── Data shown
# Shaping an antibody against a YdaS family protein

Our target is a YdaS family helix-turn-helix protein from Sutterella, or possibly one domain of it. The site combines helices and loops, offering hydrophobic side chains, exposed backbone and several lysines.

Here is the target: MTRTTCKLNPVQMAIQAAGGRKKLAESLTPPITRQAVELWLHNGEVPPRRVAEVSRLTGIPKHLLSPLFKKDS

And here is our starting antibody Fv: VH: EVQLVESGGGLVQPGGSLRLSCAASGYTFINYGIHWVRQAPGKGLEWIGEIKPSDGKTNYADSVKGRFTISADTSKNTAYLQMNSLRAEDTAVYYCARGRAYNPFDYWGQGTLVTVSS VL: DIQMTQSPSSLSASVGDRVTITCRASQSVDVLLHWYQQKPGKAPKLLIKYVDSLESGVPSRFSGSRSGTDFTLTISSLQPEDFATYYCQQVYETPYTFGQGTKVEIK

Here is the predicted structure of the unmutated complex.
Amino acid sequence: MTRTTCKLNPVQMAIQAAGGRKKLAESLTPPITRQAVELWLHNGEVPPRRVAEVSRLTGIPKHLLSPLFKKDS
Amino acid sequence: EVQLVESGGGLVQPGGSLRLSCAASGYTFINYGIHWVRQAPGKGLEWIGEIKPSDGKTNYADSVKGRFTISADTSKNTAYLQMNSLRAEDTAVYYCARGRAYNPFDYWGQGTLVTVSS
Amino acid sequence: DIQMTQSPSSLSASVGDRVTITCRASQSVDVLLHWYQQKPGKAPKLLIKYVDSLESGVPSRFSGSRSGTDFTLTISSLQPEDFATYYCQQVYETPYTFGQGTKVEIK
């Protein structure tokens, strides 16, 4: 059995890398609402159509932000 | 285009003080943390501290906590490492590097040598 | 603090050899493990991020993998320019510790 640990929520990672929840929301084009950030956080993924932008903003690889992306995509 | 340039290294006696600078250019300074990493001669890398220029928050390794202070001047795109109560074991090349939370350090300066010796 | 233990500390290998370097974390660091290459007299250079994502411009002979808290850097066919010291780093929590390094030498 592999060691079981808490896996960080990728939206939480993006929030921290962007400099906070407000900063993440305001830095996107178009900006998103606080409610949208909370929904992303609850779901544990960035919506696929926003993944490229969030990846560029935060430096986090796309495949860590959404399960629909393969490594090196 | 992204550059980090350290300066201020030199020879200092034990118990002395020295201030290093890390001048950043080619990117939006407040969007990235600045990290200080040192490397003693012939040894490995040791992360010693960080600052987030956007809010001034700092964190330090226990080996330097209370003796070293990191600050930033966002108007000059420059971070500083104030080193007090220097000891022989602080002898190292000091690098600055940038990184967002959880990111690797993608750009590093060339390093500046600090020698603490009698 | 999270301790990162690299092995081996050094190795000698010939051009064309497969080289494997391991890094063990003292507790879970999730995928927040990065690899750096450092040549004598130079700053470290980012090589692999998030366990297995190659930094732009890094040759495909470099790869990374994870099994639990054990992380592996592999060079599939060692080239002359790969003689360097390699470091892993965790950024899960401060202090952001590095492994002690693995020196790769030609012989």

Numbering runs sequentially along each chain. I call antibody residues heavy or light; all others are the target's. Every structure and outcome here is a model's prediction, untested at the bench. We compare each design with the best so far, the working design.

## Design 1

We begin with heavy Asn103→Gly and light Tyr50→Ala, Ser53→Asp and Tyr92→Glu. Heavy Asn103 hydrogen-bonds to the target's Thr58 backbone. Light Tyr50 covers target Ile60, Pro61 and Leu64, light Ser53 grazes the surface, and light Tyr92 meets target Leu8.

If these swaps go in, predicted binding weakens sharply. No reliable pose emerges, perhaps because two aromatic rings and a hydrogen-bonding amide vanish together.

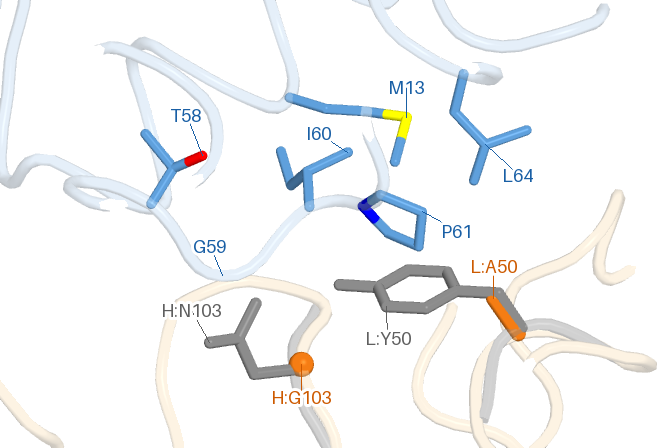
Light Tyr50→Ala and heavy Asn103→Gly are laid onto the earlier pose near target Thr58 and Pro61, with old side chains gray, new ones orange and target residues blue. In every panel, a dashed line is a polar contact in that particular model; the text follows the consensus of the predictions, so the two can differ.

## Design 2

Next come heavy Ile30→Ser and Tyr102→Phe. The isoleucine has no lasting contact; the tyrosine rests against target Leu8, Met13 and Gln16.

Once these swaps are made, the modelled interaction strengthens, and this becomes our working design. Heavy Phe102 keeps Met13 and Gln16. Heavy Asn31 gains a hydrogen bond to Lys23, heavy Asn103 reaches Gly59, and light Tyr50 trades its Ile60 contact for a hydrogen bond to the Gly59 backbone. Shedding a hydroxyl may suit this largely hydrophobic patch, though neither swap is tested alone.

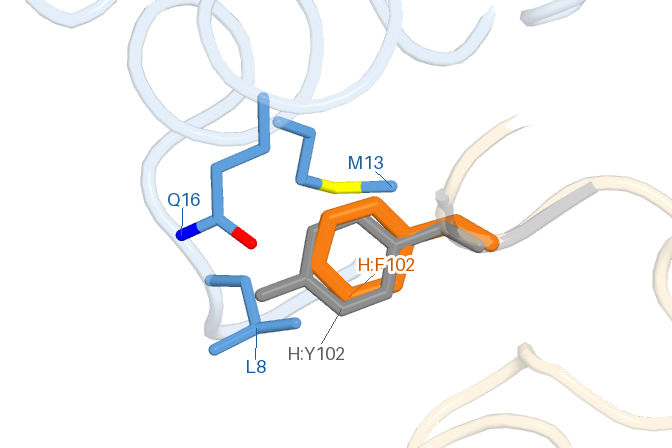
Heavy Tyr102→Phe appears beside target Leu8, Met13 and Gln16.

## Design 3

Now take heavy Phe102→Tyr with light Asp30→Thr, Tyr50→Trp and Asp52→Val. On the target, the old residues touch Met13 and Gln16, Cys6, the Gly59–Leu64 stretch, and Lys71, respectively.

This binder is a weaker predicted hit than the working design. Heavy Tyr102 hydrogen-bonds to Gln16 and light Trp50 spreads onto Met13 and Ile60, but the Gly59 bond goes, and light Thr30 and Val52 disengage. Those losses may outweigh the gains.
────
The records above must be echoed exactly, minus their pictures.

# Shaping an antibody against a YdaS family protein

Our target is a YdaS family helix-turn-helix protein from Sutterella, or possibly one domain of it. The site combines helices and loops, offering hydrophobic side chains, exposed backbone and several lysines.

Here is the target: MTRTTCKLNPVQMAIQAAGGRKKLAESLTPPITRQAVELWLHNGEVPPRRVAEVSRLTGIPKHLLSPLFKKDS

And here is our starting antibody Fv: VH: EVQLVESGGGLVQPGGSLRLSCAASGYTFINYGIHWVRQAPGKGLEWIGEIKPSDGKTNYADSVKGRFTISADTSKNTAYLQMNSLRAEDTAVYYCARGRAYNPFDYWGQGTLVTVSS VL: DIQMTQSPSSLSASVGDRVTITCRASQSVDVLLHWYQQKPGKAPKLLIKYVDSLESGVPSRFSGSRSGTDFTLTISSLQPEDFATYYCQQVYETPYTFGQGTKVEIK

Here is the predicted structure of the unmutated complex.
Amino acid sequence: MTRTTCKLNPVQMAIQAAGGRKKLAESLTPPITRQAVELWLHNGEVPPRRVAEVSRLTGIPKHLLSPLFKKDS
Amino acid sequence: EVQLVESGGGLVQPGGSLRLSCAASGYTFINYGIHWVRQAPGKGLEWIGEIKPSDGKTNYADSVKGRFTISADTSKNTAYLQMNSLRAEDTAVYYCARGRAYNPFDYWGQGTLVTVSS
Amino acid sequence: DIQMTQSPSSLSASVGDRVTITCRASQSVDVLLHWYQQKPGKAPKLLIKYVDSLESGVPSRFSGSRSGTDFTLTISSLQPEDFATYYCQQVYETPYTFGQGTKVEIK
């Protein structure tokens, strides 16, 4: 059995890398609402159509932000 | 285009003080943390501290906590490492590097040598 | 603090050899493990991020993998320019510790 640990929520990672929840929301084009950030956080993924932008903003690889992306995509 | 340039290294006696600078250019300074990493001669890398220029928050390794202070001047795109109560074991090349939370350090300066010796 | 233990500390290998370097974390660091290459007299250079994502411009002979808290850097066919010291780093929590390094030498 592999060691079981808490896996960080990728939206939480993006929030921290962007400099906070407000900063993440305001830095996107178009900006998103606080409610949208909370929904992303609850779901544990960035919506696929926003993944490229969030990846560029935060430096986090796309495949860590959404399960629909393969490594090196 | 992204550059980090350290300066201020030199020879200092034990118990002395020295201030290093890390001048950043080619990117939006407040969007990235600045990290200080040192490397003693012939040894490995040791992360010693960080600052987030956007809010001034700092964190330090226990080996330097209370003796070293990191600050930033966002108007000059420059971070500083104030080193007090220097000891022989602080002898190292000091690098600055940038990184967002959880990111690797993608750009590093060339390093500046600090020698603490009698 | 999270301790990162690299092995081996050094190795000698010939051009064309497969080289494997391991890094063990003292507790879970999730995928927040990065690899750096450092040549004598130079700053470290980012090589692999998030366990297995190659930094732009890094040759495909470099790869990374994870099994639990054990992380592996592999060079599939060692080239002359790969003689360097390699470091892993965790950024899960401060202090952001590095492994002690693995020196790769030609012989």

Numbering runs sequentially along each chain. I call antibody residues heavy or light; all others are the target's. Every structure and outcome here is a model's prediction, untested at the bench. We compare each design with the best so far, the working design.

## Design 1

We begin with heavy Asn103→Gly and light Tyr50→Ala, Ser53→Asp and Tyr92→Glu. Heavy Asn103 hydrogen-bonds to the target's Thr58 backbone. Light Tyr50 covers target Ile60, Pro61 and Leu64, light Ser53 grazes the surface, and light Tyr92 meets target Leu8.

If these swaps go in, predicted binding weakens sharply. No reliable pose emerges, perhaps because two aromatic rings and a hydrogen-bonding amide vanish together.

Light Tyr50→Ala and heavy Asn103→Gly are laid onto the earlier pose near target Thr58 and Pro61, with old side chains gray, new ones orange and target residues blue. In every panel, a dashed line is a polar contact in that particular model; the text follows the consensus of the predictions, so the two can differ.

## Design 2

Next come heavy Ile30→Ser and Tyr102→Phe. The isoleucine has no lasting contact; the tyrosine rests against target Leu8, Met13 and Gln16.

Once these swaps are made, the modelled interaction strengthens, and this becomes our working design. Heavy Phe102 keeps Met13 and Gln16. Heavy Asn31 gains a hydrogen bond to Lys23, heavy Asn103 reaches Gly59, and light Tyr50 trades its Ile60 contact for a hydrogen bond to the Gly59 backbone. Shedding a hydroxyl may suit this largely hydrophobic patch, though neither swap is tested alone.

Heavy Tyr102→Phe appears beside target Leu8, Met13 and Gln16.

## Design 3

Now take heavy Phe102→Tyr with light Asp30→Thr, Tyr50→Trp and Asp52→Val. On the target, the old residues touch Met13 and Gln16, Cys6, the Gly59–Leu64 stretch, and Lys71, respectively.

This binder is a weaker predicted hit than the working design. Heavy Tyr102 hydrogen-bonds to Gln16 and light Trp50 spreads onto Met13 and Ile60, but the Gly59 bond goes, and light Thr30 and Val52 disengage. Those losses may outweigh the gains.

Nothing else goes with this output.